◆ Data items

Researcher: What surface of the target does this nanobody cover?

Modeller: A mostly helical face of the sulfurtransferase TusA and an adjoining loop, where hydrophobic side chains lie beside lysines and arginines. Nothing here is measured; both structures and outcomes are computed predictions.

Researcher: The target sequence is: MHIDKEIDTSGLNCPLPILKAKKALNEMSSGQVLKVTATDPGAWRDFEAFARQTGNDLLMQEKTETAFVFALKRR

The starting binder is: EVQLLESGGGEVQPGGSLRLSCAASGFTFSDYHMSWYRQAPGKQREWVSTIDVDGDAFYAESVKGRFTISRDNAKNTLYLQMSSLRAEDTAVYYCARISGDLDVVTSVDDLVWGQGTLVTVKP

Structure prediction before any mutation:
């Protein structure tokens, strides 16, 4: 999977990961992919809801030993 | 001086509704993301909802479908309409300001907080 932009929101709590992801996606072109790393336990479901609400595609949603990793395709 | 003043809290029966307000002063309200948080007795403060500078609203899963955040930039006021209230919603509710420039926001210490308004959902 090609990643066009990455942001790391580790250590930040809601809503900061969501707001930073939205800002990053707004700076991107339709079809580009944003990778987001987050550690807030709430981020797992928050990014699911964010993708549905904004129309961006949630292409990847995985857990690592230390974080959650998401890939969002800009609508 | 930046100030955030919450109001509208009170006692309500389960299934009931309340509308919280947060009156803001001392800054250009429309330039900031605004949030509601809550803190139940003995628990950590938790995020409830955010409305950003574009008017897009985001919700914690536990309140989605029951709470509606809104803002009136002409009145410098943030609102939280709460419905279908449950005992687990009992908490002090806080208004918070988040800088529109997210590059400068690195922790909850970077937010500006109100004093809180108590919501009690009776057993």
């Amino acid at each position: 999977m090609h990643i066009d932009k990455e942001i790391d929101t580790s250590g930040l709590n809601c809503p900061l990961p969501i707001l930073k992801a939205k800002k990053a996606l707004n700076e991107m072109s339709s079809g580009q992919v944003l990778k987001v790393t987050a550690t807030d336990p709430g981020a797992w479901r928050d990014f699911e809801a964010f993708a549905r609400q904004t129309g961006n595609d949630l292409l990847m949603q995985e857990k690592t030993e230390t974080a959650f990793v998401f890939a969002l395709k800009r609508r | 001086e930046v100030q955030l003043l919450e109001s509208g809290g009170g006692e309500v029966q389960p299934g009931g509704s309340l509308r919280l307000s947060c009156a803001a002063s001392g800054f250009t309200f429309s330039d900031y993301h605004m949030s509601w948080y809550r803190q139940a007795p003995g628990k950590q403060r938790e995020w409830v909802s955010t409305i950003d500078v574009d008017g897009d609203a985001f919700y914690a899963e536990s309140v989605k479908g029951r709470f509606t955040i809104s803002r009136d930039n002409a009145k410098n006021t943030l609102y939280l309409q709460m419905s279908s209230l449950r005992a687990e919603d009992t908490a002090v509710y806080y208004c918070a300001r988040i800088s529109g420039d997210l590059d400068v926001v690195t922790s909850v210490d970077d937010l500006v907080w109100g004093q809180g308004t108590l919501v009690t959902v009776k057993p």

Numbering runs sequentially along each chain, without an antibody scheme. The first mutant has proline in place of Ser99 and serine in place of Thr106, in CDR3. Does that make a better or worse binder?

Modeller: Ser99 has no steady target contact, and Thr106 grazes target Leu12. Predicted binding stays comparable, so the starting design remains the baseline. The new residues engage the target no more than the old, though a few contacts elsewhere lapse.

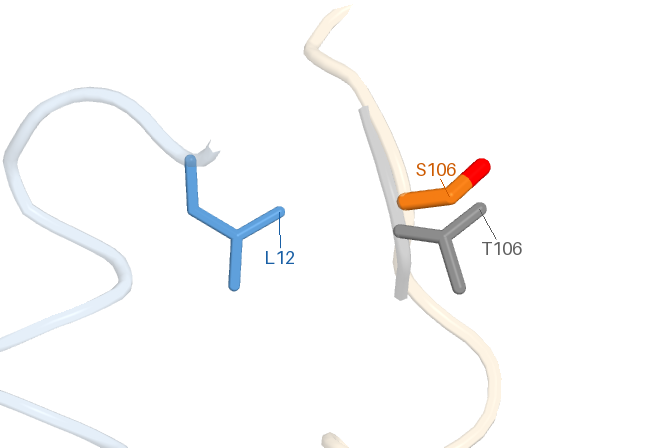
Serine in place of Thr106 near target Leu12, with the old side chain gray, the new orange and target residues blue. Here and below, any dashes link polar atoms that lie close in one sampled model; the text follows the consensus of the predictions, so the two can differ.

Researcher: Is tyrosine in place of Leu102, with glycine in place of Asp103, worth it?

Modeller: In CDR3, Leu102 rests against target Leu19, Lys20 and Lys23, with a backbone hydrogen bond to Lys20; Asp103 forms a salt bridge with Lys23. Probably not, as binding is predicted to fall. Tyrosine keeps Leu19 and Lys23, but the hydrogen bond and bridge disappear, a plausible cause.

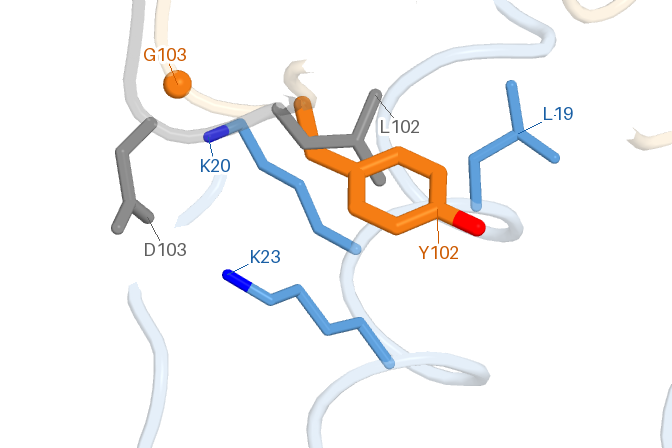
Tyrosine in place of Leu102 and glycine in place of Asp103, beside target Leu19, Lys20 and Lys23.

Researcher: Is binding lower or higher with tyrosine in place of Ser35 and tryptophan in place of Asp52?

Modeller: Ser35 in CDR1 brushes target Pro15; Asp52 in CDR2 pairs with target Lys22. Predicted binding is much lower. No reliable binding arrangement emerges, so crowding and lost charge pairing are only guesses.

◆ EXERCISE REQUIREMENTS
The output must consist solely of the lines from the first line of the records through the line containing "structure tokens, strides", reproduced exactly.

◆ YOUR SOLUTION
Researcher: What surface of the target does this nanobody cover?

Modeller: A mostly helical face of the sulfurtransferase TusA and an adjoining loop, where hydrophobic side chains lie beside lysines and arginines. Nothing here is measured; both structures and outcomes are computed predictions.

Researcher: The target sequence is: MHIDKEIDTSGLNCPLPILKAKKALNEMSSGQVLKVTATDPGAWRDFEAFARQTGNDLLMQEKTETAFVFALKRR

The starting binder is: EVQLLESGGGEVQPGGSLRLSCAASGFTFSDYHMSWYRQAPGKQREWVSTIDVDGDAFYAESVKGRFTISRDNAKNTLYLQMSSLRAEDTAVYYCARISGDLDVVTSVDDLVWGQGTLVTVKP

Structure prediction before any mutation:
């Protein structure tokens, strides 16, 4: 999977990961992919809801030993 | 001086509704993301909802479908309409300001907080 932009929101709590992801996606072109790393336990479901609400595609949603990793395709 | 003043809290029966307000002063309200948080007795403060500078609203899963955040930039006021209230919603509710420039926001210490308004959902 090609990643066009990455942001790391580790250590930040809601809503900061969501707001930073939205800002990053707004700076991107339709079809580009944003990778987001987050550690807030709430981020797992928050990014699911964010993708549905904004129309961006949630292409990847995985857990690592230390974080959650998401890939969002800009609508 | 930046100030955030919450109001509208009170006692309500389960299934009931309340509308919280947060009156803001001392800054250009429309330039900031605004949030509601809550803190139940003995628990950590938790995020409830955010409305950003574009008017897009985001919700914690536990309140989605029951709470509606809104803002009136002409009145410098943030609102939280709460419905279908449950005992687990009992908490002090806080208004918070988040800088529109997210590059400068690195922790909850970077937010500006109100004093809180108590919501009690009776057993």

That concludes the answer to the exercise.